Update 28 oktober 2007: Mail van de firma Prisma aan npdata: Geachte Heer, 

Over uw visie i.v.m. de dienstencheques kan er altijd gediscuteerd worden, maar dan wel op een neutrale manier. Ik vind dat u, door mijn naam en foto te publiceren het wel heel persoonlijk heeft aangepakt. Mijn bedrijf stelt 35 mensen tewerk( horeca,rusthuizen,particuliere wassen, onderaanneming voor depots, enz...), waarvan er 4 mensen zijn tewerk gesteld voor het systeem. Als men dan de vakantie dagen, verlof dagen, ziekte dagen ... verrekend, en dan nog het aantal cheques opstuurt volgens de uren deze personen zijn ingeschreven, en ze dan al dan niet gewerkt hebben (niet ziek of in verlof zijn...) is uw verslag wel wat overdreven.
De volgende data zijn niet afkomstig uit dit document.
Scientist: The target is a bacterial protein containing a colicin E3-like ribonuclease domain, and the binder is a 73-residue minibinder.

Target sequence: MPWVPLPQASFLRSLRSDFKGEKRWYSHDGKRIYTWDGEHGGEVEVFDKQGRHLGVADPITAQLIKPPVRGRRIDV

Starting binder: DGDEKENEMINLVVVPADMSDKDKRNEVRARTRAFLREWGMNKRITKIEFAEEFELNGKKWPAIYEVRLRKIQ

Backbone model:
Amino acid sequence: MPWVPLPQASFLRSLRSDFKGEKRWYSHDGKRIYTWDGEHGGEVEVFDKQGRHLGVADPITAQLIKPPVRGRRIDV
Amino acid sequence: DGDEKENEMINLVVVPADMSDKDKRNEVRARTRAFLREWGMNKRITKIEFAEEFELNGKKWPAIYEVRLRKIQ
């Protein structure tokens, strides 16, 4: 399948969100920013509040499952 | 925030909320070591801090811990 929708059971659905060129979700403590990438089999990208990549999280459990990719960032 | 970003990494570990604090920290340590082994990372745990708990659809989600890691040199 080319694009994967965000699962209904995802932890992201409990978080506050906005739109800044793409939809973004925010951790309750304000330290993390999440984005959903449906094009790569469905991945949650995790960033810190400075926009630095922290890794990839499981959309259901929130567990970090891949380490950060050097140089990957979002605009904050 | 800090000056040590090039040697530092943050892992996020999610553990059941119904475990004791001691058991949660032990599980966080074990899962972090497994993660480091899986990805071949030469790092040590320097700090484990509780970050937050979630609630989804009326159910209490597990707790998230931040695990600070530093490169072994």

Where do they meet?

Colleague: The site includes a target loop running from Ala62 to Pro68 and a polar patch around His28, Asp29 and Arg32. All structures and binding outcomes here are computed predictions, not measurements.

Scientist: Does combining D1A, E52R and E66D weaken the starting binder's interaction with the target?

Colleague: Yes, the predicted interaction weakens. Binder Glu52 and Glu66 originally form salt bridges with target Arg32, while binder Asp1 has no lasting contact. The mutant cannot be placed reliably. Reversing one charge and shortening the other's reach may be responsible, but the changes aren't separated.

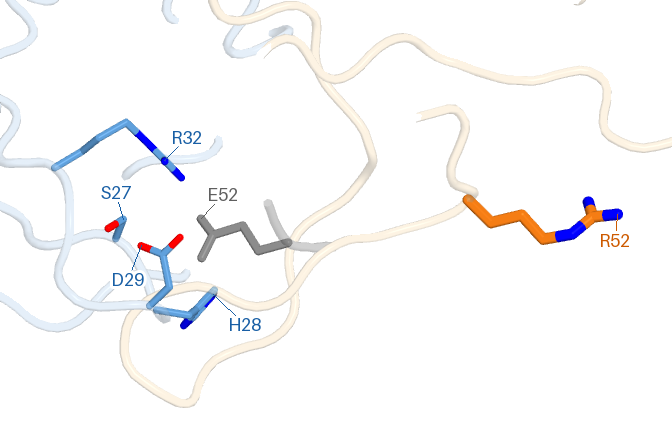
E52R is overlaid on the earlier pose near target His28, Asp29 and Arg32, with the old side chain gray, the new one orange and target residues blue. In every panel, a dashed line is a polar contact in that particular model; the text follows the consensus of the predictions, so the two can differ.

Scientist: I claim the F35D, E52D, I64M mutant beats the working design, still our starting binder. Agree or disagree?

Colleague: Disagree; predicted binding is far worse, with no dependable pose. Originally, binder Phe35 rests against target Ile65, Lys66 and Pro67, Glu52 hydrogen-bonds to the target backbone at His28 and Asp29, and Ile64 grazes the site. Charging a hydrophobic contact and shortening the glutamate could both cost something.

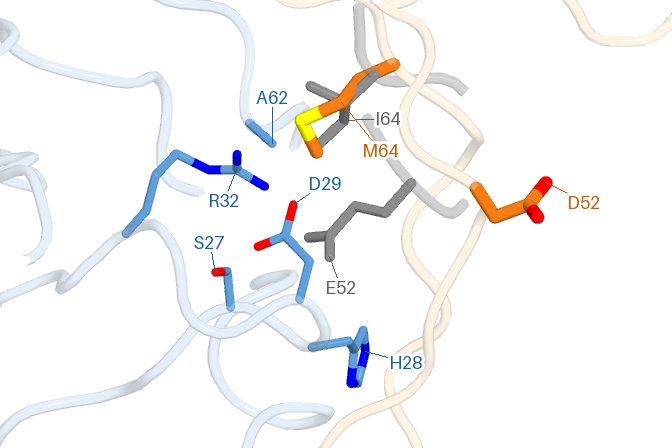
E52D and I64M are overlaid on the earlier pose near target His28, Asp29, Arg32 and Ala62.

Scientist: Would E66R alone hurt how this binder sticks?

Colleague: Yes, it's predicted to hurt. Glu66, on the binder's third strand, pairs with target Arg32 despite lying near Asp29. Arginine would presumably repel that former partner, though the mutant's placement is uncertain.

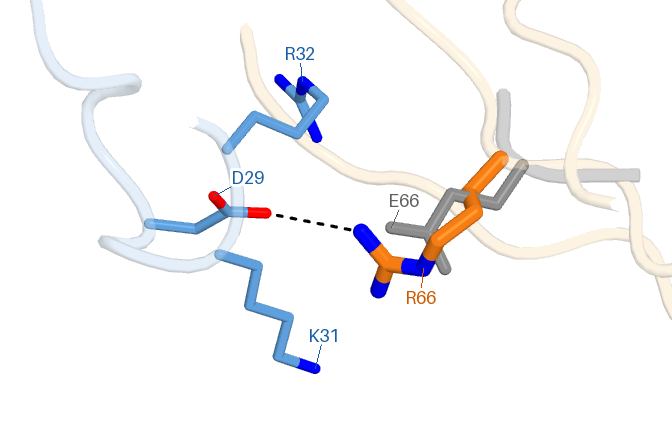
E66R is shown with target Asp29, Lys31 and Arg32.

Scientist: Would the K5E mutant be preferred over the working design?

De mensen strijken op gewone bestaande strijkplanken die ervoor al stonden toen er nog meer droogkuis -strijk was. ( Is er hier nog wel een afschrijving? neen. )
 

Er zijn hoogstens wat onderhoud kosten zoals een strijkdoek, een beetje stoom en elektriciteit, en ook niet meer. Maar wat met de strijkwinkels die alles moeten aankopen, huur betalen,een zaakvoerder,strijkpersoneel,enz........, van wat doen zij dat? Zij rekenen voor alles supplement aan. Voor ontvangst ......tot ophaling al dan niet met wagen???????? Zoals je zelf aanhaalt, het moet betaald worden. En dan sta ik u bij.

Men kan alleen maar cheques innen, zoals u zelf ook wel weet, door de uren van meer tewerkstelling. Als u dan ook nog eens de achteruitgang van onze sector naar de privé klanten toe in acht neemt, zijn wij blij met het systeem. Toch moet ik dan ook wel vaststellen dat het geen hoog vlieger is. Er zijn 2 mensen omgeschakeld naar het systeem ( achteruitgang sector), en 2 nieuwe mensen momenteel in opleiding.

Ik spreek hier voor een grote groep van reguliere bedrijven die werken zoals ik. Het is een bijkomende activiteit, het vult de leegte op die is ontstaan door een mentaliteit verandering in de privé. Het is nu allemaal vrije tijds-kledij en de jonge mensen vinden nog moeilijk de weg naar onze sector. Je mikt op de verkeerde doelgroep........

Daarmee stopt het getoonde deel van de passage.